··· Data records ···

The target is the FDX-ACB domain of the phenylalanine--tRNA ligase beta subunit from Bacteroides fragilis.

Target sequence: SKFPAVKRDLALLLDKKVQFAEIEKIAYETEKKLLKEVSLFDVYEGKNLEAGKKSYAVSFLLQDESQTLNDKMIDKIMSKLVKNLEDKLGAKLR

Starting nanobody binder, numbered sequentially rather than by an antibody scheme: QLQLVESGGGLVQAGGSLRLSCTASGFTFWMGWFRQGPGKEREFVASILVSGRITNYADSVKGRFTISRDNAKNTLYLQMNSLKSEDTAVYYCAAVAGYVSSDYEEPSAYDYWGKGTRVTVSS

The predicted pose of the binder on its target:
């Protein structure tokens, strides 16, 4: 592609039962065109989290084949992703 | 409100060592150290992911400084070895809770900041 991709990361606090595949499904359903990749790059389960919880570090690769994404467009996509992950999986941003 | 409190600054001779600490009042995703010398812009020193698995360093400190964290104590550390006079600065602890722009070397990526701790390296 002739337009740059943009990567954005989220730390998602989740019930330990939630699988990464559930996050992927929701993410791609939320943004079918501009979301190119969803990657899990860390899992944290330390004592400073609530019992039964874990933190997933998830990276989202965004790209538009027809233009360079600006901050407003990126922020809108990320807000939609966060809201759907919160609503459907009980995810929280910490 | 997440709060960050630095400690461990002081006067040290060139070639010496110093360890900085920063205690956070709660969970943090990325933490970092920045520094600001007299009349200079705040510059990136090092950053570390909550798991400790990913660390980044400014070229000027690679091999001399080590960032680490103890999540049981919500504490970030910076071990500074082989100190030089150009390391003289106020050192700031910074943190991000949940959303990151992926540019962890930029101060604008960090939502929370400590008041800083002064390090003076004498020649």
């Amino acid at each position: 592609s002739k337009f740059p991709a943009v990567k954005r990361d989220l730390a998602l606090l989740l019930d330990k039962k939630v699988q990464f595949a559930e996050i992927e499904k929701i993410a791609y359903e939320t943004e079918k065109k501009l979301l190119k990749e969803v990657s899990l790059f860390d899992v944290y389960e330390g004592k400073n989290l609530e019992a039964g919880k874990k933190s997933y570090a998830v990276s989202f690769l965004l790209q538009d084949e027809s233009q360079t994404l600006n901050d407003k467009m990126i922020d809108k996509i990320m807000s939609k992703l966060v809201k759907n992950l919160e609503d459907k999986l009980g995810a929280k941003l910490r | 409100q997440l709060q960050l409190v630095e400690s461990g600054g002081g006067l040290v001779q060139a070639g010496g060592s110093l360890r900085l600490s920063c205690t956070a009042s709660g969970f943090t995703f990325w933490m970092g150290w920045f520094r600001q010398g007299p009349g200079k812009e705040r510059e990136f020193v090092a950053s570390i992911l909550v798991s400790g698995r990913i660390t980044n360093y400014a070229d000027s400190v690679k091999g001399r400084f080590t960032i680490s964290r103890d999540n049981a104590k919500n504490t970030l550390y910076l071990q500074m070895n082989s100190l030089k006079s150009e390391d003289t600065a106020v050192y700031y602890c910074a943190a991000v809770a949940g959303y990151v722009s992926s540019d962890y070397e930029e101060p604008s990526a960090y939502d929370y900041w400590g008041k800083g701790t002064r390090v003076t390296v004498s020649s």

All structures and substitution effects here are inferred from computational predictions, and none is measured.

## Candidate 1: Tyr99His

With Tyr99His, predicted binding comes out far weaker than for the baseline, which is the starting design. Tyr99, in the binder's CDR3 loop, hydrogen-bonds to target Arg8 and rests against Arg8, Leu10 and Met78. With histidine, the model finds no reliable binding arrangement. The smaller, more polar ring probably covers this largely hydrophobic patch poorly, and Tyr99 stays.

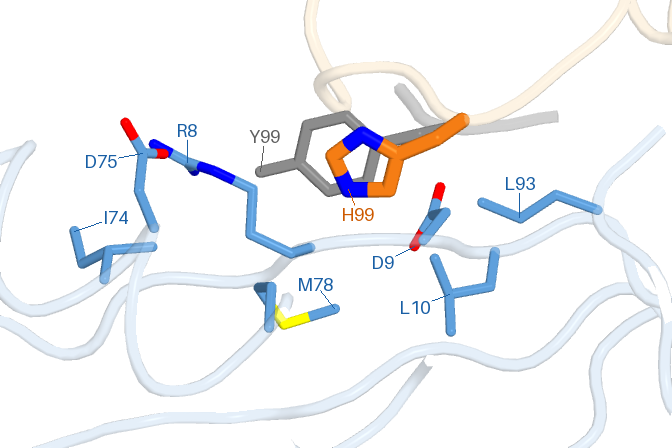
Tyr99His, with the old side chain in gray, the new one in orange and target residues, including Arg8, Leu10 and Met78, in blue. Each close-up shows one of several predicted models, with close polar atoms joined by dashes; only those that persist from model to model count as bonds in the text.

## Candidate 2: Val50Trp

···

## Instructions to follow
Because only the text is wanted, repeat all the entries exactly and leave out the pictures.

## Expected answer
The target is the FDX-ACB domain of the phenylalanine--tRNA ligase beta subunit from Bacteroides fragilis.

Target sequence: SKFPAVKRDLALLLDKKVQFAEIEKIAYETEKKLLKEVSLFDVYEGKNLEAGKKSYAVSFLLQDESQTLNDKMIDKIMSKLVKNLEDKLGAKLR

Starting nanobody binder, numbered sequentially rather than by an antibody scheme: QLQLVESGGGLVQAGGSLRLSCTASGFTFWMGWFRQGPGKEREFVASILVSGRITNYADSVKGRFTISRDNAKNTLYLQMNSLKSEDTAVYYCAAVAGYVSSDYEEPSAYDYWGKGTRVTVSS

The predicted pose of the binder on its target:
């Protein structure tokens, strides 16, 4: 592609039962065109989290084949992703 | 409100060592150290992911400084070895809770900041 991709990361606090595949499904359903990749790059389960919880570090690769994404467009996509992950999986941003 | 409190600054001779600490009042995703010398812009020193698995360093400190964290104590550390006079600065602890722009070397990526701790390296 002739337009740059943009990567954005989220730390998602989740019930330990939630699988990464559930996050992927929701993410791609939320943004079918501009979301190119969803990657899990860390899992944290330390004592400073609530019992039964874990933190997933998830990276989202965004790209538009027809233009360079600006901050407003990126922020809108990320807000939609966060809201759907919160609503459907009980995810929280910490 | 997440709060960050630095400690461990002081006067040290060139070639010496110093360890900085920063205690956070709660969970943090990325933490970092920045520094600001007299009349200079705040510059990136090092950053570390909550798991400790990913660390980044400014070229000027690679091999001399080590960032680490103890999540049981919500504490970030910076071990500074082989100190030089150009390391003289106020050192700031910074943190991000949940959303990151992926540019962890930029101060604008960090939502929370400590008041800083002064390090003076004498020649």
């Amino acid at each position: 592609s002739k337009f740059p991709a943009v990567k954005r990361d989220l730390a998602l606090l989740l019930d330990k039962k939630v699988q990464f595949a559930e996050i992927e499904k929701i993410a791609y359903e939320t943004e079918k065109k501009l979301l190119k990749e969803v990657s899990l790059f860390d899992v944290y389960e330390g004592k400073n989290l609530e019992a039964g919880k874990k933190s997933y570090a998830v990276s989202f690769l965004l790209q538009d084949e027809s233009q360079t994404l600006n901050d407003k467009m990126i922020d809108k996509i990320m807000s939609k992703l966060v809201k759907n992950l919160e609503d459907k999986l009980g995810a929280k941003l910490r | 409100q997440l709060q960050l409190v630095e400690s461990g600054g002081g006067l040290v001779q060139a070639g010496g060592s110093l360890r900085l600490s920063c205690t956070a009042s709660g969970f943090t995703f990325w933490m970092g150290w920045f520094r600001q010398g007299p009349g200079k812009e705040r510059e990136f020193v090092a950053s570390i992911l909550v798991s400790g698995r990913i660390t980044n360093y400014a070229d000027s400190v690679k091999g001399r400084f080590t960032i680490s964290r103890d999540n049981a104590k919500n504490t970030l550390y910076l071990q500074m070895n082989s100190l030089k006079s150009e390391d003289t600065a106020v050192y700031y602890c910074a943190a991000v809770a949940g959303y990151v722009s992926s540019d962890y070397e930029e101060p604008s990526a960090y939502d929370y900041w400590g008041k800083g701790t002064r390090v003076t390296v004498s020649s």

All structures and substitution effects here are inferred from computational predictions, and none is measured.

## Candidate 1: Tyr99His

With Tyr99His, predicted binding comes out far weaker than for the baseline, which is the starting design. Tyr99, in the binder's CDR3 loop, hydrogen-bonds to target Arg8 and rests against Arg8, Leu10 and Met78. With histidine, the model finds no reliable binding arrangement. The smaller, more polar ring probably covers this largely hydrophobic patch poorly, and Tyr99 stays.

Tyr99His, with the old side chain in gray, the new one in orange and target residues, including Arg8, Leu10 and Met78, in blue. Each close-up shows one of several predicted models, with close polar atoms joined by dashes; only those that persist from model to model count as bonds in the text.

## Candidate 2: Val50Trp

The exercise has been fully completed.